Theoretical and Experimental Investigation of Force Estimation Errors Using Active Magnetic Bearings with Embedded Hall Sensors

This paper gives an original theoretical and experimental contribution to the issue of reducing force estimation errors,
which arise when applying Active Magnetic Bearings (AMBs) with pole embedded Hall sensors for force quantification purposes. Motivated by the prospect of increasing the usability of AMBs by embedding Hall sensors instead of mounting these directly on the pole surfaces, force estimation errors are investigated both numerically and experimentally. A linearized version of the conventionally applied quadratic correspondence between measured Hall voltage and applied AMB force is suggested and investigated. A finite element (FE) model is constructed to study force error behavior as a function of rotor offset. The investigation confirms that the magnitude of the force error is dependent on how well the rotor is centered in the AMB. Furthermore, below a rotor offset corresponding to ∼ 20% of the nominal air gap the force estimation error is found to be reduced by the linearized force equation as compared to the quadratic force equation,
which is supported by experimental results.

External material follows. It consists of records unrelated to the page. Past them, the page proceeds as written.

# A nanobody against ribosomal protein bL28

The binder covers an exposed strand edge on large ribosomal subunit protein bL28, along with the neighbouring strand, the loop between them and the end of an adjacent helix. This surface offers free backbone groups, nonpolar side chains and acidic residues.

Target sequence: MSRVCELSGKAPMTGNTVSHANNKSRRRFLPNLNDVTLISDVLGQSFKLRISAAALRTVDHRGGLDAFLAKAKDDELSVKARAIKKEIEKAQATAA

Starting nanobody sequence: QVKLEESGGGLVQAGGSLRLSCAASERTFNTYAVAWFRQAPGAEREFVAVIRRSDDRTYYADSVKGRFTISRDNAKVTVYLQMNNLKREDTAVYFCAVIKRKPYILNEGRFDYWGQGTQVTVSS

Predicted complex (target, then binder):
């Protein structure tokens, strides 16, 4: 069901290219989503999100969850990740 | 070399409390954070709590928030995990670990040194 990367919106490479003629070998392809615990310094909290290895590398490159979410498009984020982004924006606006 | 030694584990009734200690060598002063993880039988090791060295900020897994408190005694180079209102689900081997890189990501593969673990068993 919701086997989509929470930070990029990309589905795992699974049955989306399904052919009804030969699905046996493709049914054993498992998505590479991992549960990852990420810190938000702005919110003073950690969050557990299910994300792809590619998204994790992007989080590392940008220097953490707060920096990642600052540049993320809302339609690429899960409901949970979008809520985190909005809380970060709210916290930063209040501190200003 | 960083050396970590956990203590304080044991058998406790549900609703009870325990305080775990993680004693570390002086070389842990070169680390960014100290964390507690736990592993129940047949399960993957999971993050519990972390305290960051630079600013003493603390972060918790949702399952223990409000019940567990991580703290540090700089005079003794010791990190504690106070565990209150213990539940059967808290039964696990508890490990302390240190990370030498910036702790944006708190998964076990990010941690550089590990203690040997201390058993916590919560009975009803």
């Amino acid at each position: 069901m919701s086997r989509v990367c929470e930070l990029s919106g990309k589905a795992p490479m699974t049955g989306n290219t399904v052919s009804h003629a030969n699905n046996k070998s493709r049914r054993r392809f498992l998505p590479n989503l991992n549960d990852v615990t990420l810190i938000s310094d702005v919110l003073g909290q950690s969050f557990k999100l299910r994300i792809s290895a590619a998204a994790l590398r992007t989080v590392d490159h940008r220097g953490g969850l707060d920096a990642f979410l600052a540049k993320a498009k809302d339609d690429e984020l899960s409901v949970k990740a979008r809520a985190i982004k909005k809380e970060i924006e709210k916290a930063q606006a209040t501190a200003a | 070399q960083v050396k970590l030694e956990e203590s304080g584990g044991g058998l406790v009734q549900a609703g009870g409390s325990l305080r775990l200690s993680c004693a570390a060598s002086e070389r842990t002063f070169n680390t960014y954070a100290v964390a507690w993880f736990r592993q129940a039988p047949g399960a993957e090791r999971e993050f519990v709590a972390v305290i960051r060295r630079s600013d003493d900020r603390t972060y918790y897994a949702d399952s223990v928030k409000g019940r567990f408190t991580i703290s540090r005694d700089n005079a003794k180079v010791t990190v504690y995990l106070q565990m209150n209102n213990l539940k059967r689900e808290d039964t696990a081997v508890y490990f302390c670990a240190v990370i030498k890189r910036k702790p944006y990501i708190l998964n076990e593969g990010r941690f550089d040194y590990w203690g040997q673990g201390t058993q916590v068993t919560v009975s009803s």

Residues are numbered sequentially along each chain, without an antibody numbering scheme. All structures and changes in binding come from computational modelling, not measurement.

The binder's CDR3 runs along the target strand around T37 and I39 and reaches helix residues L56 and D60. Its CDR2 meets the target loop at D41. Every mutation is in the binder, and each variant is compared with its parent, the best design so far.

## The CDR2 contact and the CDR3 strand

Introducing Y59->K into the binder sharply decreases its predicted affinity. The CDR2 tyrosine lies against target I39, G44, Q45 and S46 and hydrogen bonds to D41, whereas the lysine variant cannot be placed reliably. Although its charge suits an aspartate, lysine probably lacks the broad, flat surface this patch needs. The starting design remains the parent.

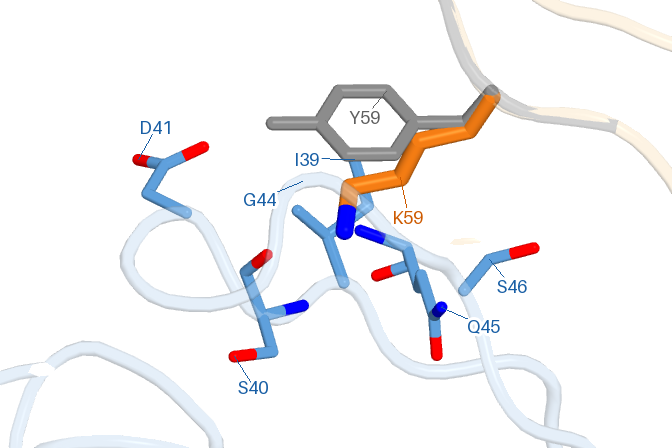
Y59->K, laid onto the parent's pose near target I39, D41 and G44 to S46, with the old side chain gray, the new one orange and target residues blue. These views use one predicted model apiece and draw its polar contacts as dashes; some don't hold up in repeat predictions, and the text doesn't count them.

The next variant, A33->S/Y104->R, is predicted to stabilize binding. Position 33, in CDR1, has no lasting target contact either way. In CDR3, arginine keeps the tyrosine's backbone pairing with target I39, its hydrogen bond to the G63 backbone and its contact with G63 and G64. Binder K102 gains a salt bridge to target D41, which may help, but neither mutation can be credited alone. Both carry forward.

Additionally the FE model is employed in a comparative study of the force estimation error behavior for pole embedded and pole surface mounted Hall sensors. It is shown that in a given range of bias currents and rotor offsets, pole embedded and surface mounted Hall sensors perform equally well for the four pole heteropolar flux-split radial AMB under investigation. Furthermore, frequency dependence of the Hall sensor sensitivity factors is investigated, and found to be non-existing, hence static calibration of Hall sensors is sufficient, even for dynamic testing purposes.